Occasionally you feel short-changed w

But most of the time, we can happily fill in the blanks and are only embarrassed by the authors' attempts at erotica. At least I am. Sex in novels shouldn’t need to be at all titillating to the reader, but authors start using slang words for anatomy where there hasn’t been a single slang word in the prose of the book so far, the urgent and spiky language of pornography; [no see, I did put it in here, but then I got scared].
They also resort to terrible clichés, the same uniform version of heterosexual sex we see in films where the male partner always initiates, they always end up on or in a bed, always in a state of complete undress and usually with the female partner on top. This is because in films, we can then see as much as we are allowed to see within a 15 certificate, i.e the breasts. In books this device is entirely pointless, and yet they still do it.
Nobody ever laughs to utters a word at any time between initiation and orgasm. Everyone is beautiful and sex is almost always mutually mind-blowing. Unless they're married, in which case it is awful and the whole affair takes place in the dark.
I know. There are notable exceptions to the rule. I guess I have read a lot of trash. So why is the case? I mean this problem with sex, not my shameful reading habits.
Well, I reckon, that almost every one of us thinks that we are personally, a complete and utter pervert. Either that or we’re a complete freak because we don’t know what the hell other people are going on about. Because nobody’s experience and observation of sex and sexual behaviour is exactly as it is the movies or the books or anywhere else except in real life. And the main reason that this sort of sex, this presumably ordinary experience of sex and sexual behaviour, rarely exists anywhere else is that we’re all too afraid to be seen as complete and utter perverts or frigid or whatever.
And like I say, this just isn’t about the act. This is about everything between the amount of eye contact made between strangers on a bus right through to the actual business. Our awareness of each other as sexual beings even in the absence of any real attraction; casual flirting, intimidation, the games we play with that stuff, the rules we must adhere to all the time with everyone, all this complicated signalling malarkey.
When I write, I find myself feeling extremely self-conscious about all of this, anything vaguely sexual or sensual. Is it normal to think about this or react like that? Would someone feel this way or am I the only person in the whole wide world who ever had that thought? I don’t want to write anything which my readers will find unconvincing. And I certainly don’t want to write anything which is going to deeply offend or disgust anyone, if it turns out I am really wide of the mark.
Lessons I have learnt? Hmm. To be honest, I’m still struggling. In my editing process this is coming up time and time again as an area of difficulty; these bits are either very stilted or they are fine, but so honest and explicit and make me very nervous. I’m not talking about the most bizarre sexual act I can bring to mind, but just ordinary imperfect things going on between ordinary imperfect people. There’s really very little sex in this book.

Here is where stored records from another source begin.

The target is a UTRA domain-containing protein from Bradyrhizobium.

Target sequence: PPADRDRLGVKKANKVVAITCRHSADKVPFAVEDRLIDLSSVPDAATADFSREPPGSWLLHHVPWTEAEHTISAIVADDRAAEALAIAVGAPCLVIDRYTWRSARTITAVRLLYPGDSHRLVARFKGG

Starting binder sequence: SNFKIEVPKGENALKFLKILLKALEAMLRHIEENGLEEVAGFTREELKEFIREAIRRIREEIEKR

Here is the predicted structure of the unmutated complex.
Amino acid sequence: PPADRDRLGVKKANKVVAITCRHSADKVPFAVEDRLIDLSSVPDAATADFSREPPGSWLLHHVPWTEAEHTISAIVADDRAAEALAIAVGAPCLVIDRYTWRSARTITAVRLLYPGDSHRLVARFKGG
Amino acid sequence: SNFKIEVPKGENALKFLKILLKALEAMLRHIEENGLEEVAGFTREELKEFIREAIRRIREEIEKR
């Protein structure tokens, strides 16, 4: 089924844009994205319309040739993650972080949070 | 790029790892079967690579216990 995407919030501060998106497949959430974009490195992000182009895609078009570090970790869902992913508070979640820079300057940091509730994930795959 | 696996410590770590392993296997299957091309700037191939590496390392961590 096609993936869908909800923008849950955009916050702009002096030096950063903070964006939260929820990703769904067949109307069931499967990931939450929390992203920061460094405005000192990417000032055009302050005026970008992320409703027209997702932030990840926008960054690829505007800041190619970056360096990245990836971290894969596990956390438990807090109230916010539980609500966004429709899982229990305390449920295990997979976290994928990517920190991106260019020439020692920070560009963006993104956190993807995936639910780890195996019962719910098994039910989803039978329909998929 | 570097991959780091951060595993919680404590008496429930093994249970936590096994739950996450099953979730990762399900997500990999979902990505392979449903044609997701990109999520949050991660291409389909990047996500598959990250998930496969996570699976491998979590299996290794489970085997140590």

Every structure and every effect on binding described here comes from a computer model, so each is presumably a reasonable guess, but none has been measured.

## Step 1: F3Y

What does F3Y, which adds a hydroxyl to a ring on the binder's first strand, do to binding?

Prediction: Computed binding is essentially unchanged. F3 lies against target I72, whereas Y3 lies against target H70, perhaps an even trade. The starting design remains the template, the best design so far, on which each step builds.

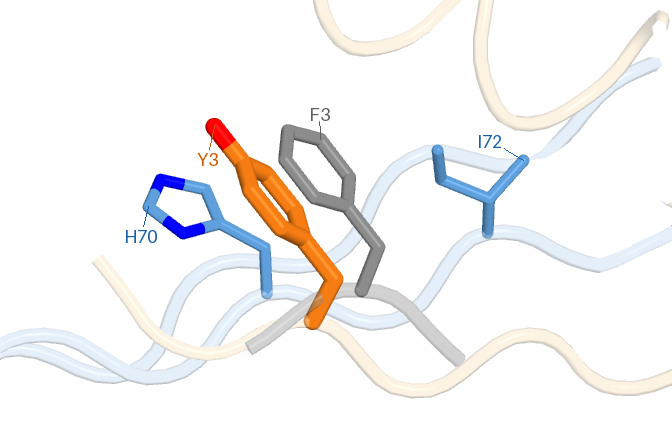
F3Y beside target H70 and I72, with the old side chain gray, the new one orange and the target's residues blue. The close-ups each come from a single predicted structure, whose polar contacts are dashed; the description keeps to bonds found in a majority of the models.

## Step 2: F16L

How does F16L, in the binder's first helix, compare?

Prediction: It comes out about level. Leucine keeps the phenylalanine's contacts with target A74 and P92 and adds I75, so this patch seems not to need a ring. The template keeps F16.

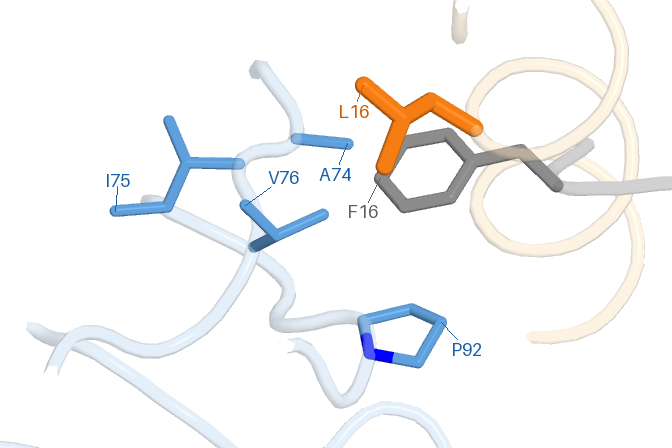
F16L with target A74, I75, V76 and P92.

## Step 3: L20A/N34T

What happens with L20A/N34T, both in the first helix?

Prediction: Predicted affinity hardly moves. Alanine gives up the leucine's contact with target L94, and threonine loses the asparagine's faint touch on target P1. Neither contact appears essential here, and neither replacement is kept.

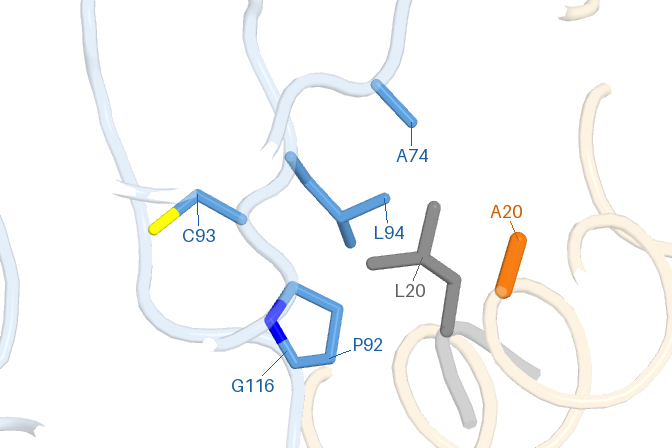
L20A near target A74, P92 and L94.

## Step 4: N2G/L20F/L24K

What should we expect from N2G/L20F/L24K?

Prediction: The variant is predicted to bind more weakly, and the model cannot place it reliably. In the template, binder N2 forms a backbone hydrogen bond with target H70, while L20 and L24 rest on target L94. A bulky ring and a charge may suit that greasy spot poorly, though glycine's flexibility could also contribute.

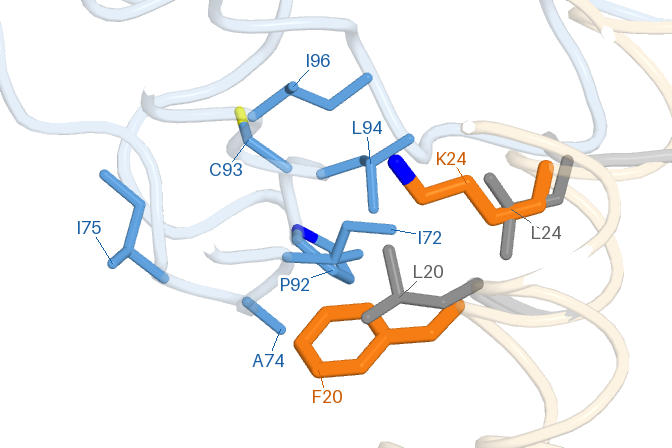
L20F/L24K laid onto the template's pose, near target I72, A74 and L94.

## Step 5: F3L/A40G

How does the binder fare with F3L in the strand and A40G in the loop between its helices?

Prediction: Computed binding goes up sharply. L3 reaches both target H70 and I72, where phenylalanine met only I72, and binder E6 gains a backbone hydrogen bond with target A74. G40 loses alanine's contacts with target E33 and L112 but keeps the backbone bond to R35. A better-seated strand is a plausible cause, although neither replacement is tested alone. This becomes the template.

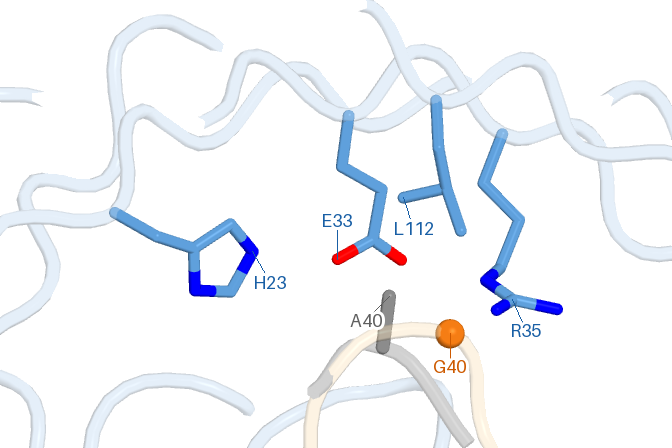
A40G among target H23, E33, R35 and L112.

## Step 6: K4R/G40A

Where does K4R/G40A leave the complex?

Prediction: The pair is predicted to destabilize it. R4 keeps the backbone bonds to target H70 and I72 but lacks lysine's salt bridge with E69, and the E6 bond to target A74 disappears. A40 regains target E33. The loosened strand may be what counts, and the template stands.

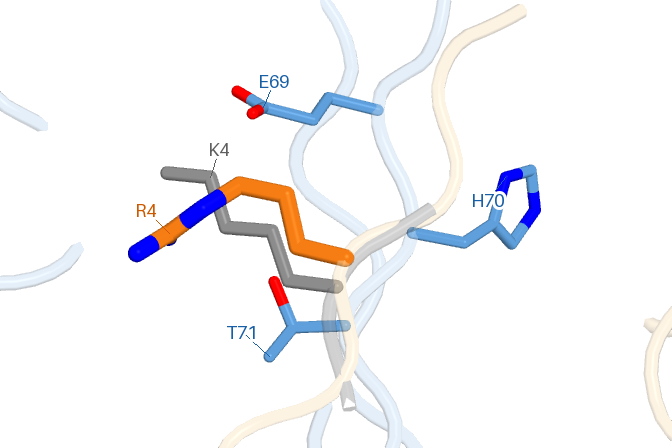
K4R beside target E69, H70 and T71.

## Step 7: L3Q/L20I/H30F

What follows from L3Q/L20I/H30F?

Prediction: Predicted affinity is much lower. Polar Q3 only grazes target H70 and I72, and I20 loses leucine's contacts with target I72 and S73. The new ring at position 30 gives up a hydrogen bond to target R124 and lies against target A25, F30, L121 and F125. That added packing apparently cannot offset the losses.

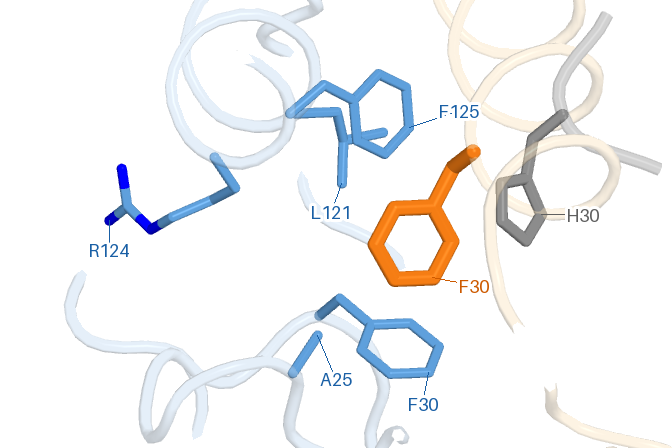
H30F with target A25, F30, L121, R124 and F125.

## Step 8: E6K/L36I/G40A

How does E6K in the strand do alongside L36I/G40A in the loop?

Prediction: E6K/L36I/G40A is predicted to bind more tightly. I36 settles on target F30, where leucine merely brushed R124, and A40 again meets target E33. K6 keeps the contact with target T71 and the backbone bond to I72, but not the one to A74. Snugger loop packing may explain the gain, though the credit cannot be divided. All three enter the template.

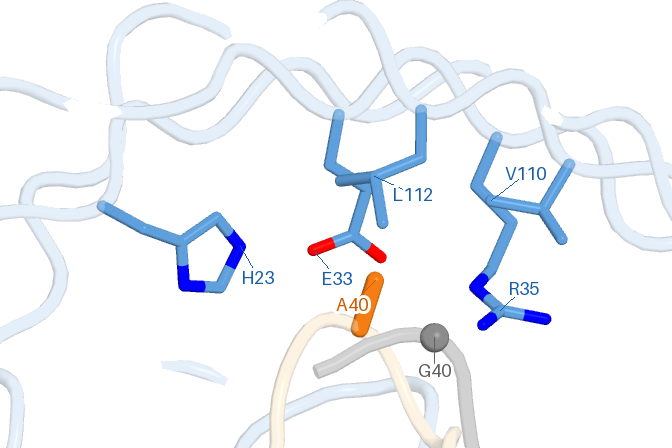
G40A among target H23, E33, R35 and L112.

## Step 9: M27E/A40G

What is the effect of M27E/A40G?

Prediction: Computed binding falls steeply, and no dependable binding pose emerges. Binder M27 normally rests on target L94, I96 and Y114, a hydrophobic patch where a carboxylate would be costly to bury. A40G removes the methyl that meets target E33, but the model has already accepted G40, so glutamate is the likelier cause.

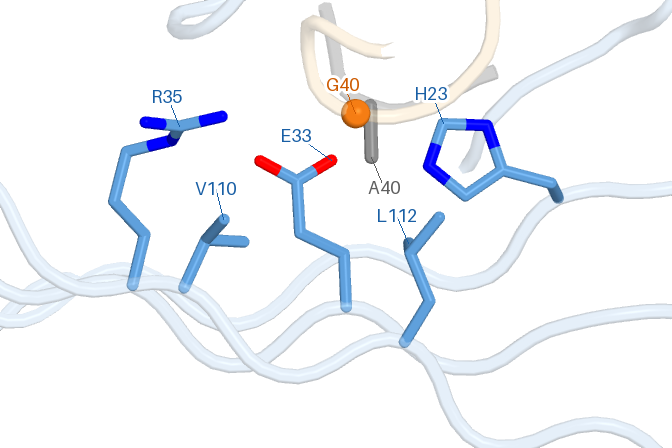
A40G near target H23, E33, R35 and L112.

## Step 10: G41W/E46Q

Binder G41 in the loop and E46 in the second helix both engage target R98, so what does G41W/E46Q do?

However, as I have written about before, I very much believe that being honest, truly honest is the most important thing in fiction (rephrase that sentence until it makes sense. There? No, never mind). It is an almost moral responsibility, as well as an artistic one.

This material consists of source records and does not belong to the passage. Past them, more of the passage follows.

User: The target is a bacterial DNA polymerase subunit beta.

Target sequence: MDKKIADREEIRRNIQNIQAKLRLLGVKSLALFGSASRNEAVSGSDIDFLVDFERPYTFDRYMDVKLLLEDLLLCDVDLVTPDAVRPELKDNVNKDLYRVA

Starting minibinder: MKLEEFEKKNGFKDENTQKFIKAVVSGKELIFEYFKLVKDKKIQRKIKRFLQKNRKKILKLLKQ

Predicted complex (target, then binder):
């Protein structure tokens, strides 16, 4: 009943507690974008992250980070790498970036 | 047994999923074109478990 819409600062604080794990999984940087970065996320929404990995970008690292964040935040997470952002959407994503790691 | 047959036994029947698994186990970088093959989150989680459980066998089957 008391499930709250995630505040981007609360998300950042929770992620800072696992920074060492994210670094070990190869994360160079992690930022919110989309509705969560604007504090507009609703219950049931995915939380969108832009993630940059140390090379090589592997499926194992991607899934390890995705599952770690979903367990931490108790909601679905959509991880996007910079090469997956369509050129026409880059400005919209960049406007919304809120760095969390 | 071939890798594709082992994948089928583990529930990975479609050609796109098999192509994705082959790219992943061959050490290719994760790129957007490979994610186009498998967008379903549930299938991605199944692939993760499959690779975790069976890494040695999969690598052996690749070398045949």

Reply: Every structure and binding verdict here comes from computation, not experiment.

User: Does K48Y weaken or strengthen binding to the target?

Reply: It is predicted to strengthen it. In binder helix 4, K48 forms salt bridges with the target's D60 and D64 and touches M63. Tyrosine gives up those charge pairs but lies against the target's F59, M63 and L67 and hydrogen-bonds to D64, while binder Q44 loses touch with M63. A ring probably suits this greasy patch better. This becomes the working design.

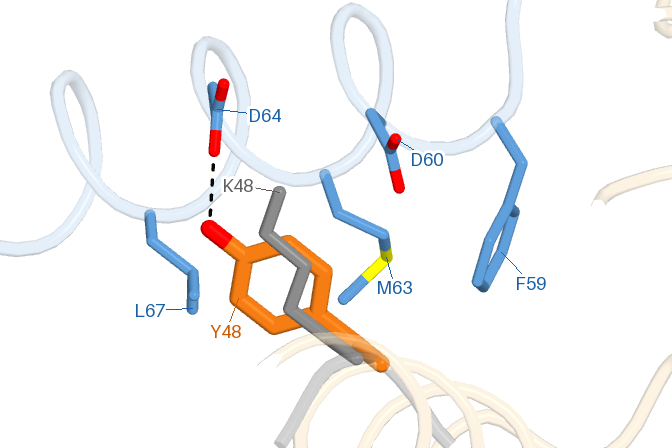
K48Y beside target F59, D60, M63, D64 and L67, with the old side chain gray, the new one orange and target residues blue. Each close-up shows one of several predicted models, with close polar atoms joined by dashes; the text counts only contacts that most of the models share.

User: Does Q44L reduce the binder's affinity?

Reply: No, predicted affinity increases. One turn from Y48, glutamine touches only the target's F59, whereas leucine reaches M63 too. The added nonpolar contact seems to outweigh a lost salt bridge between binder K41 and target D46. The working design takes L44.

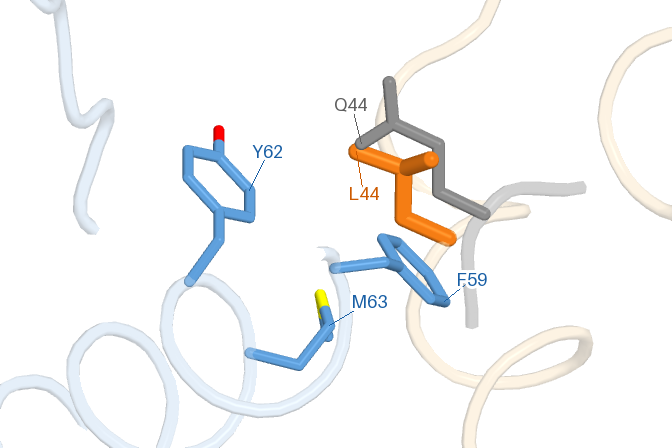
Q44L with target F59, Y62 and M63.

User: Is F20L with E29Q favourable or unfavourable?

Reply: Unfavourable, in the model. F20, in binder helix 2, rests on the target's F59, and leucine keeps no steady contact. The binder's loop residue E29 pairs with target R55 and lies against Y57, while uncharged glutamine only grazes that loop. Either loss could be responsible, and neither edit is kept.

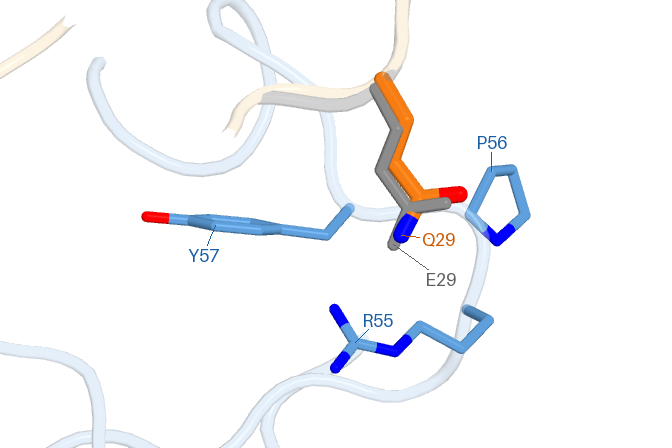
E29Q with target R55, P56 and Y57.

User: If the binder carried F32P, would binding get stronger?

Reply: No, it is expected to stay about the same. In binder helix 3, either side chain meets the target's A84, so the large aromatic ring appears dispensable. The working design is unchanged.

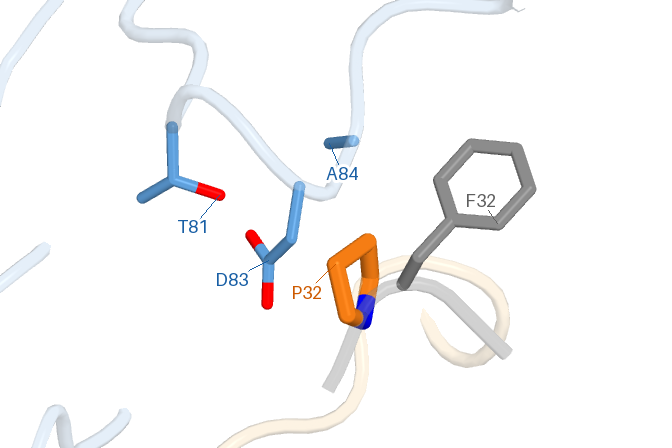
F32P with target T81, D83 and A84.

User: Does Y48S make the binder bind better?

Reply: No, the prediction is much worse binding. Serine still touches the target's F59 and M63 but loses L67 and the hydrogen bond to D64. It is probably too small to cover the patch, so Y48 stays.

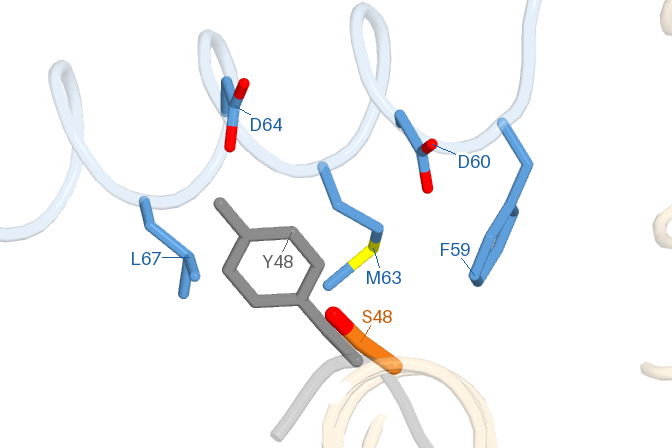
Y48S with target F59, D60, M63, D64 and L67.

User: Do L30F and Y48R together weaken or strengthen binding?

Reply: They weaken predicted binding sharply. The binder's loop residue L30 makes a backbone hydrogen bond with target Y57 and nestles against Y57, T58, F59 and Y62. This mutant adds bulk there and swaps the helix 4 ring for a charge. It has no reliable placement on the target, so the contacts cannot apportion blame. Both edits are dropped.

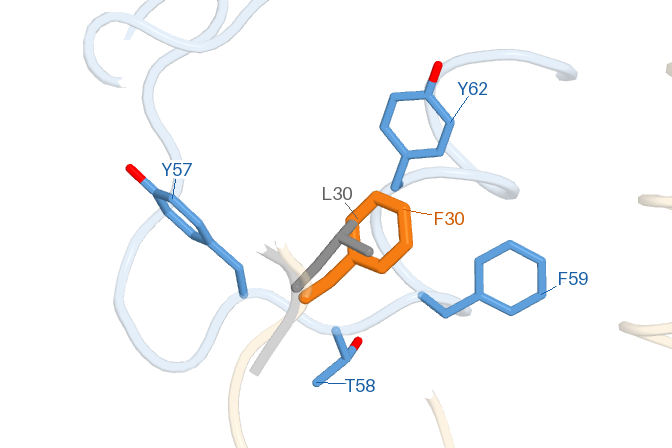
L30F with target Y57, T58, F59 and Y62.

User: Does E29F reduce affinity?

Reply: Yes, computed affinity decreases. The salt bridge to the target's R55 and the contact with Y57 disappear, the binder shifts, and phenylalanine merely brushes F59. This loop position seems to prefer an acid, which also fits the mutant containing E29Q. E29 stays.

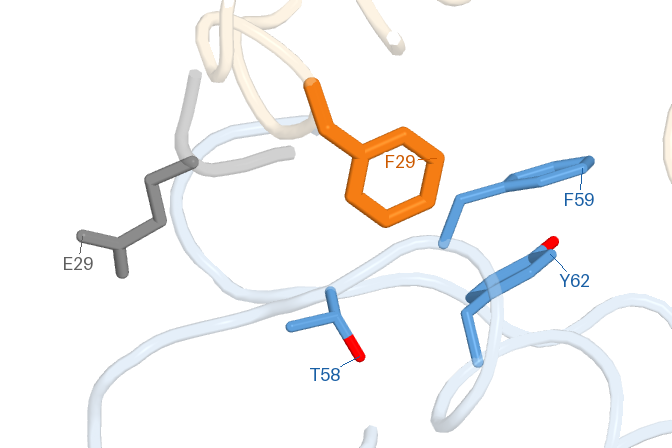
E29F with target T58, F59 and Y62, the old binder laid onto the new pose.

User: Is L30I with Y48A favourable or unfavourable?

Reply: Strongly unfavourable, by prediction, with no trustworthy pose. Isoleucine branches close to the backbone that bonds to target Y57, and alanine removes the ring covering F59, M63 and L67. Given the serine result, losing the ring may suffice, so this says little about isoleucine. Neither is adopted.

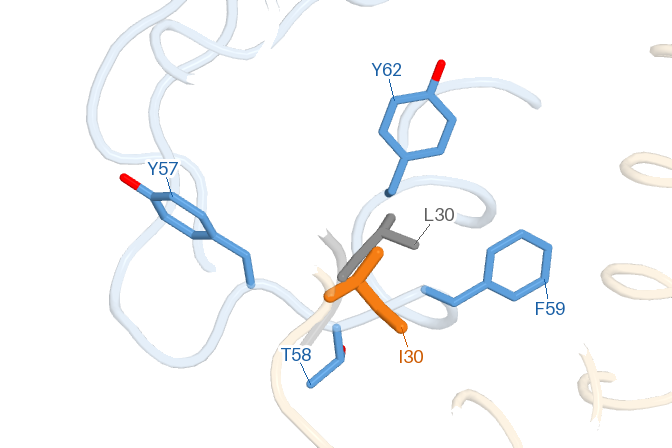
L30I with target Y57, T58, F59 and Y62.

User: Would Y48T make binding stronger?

My golden rule is not to write these things within twenty-four hours of speaking to one’s mother, one’s grandmother or one’s good friend who is a novice nun. That is perhaps half the battle. It can help to write this stuff when you are tired or perhaps slightly drunk and to try and write it all at once without going over it too many times. Even turning off the computer monitor so one cannot see one's own words until it is all down.
Another thing that helps is to read really good brave fiction. Vladimir Nabokov’s Lolita is one of the best books ever written at all and is unflinching and at times very beautiful about the most inappropriate sexual attraction and obsession one could think of. D H Lawrence does pretty well, although some of his language is very dated now. Sarah Walters also writes very sexy books. I guess one should avoid pornography and erotic literature which is a means to an end, thus not too concerned with realism.
And even now I’m thinking, nah, I should cut those bits out and write it all the way it happens in the movies.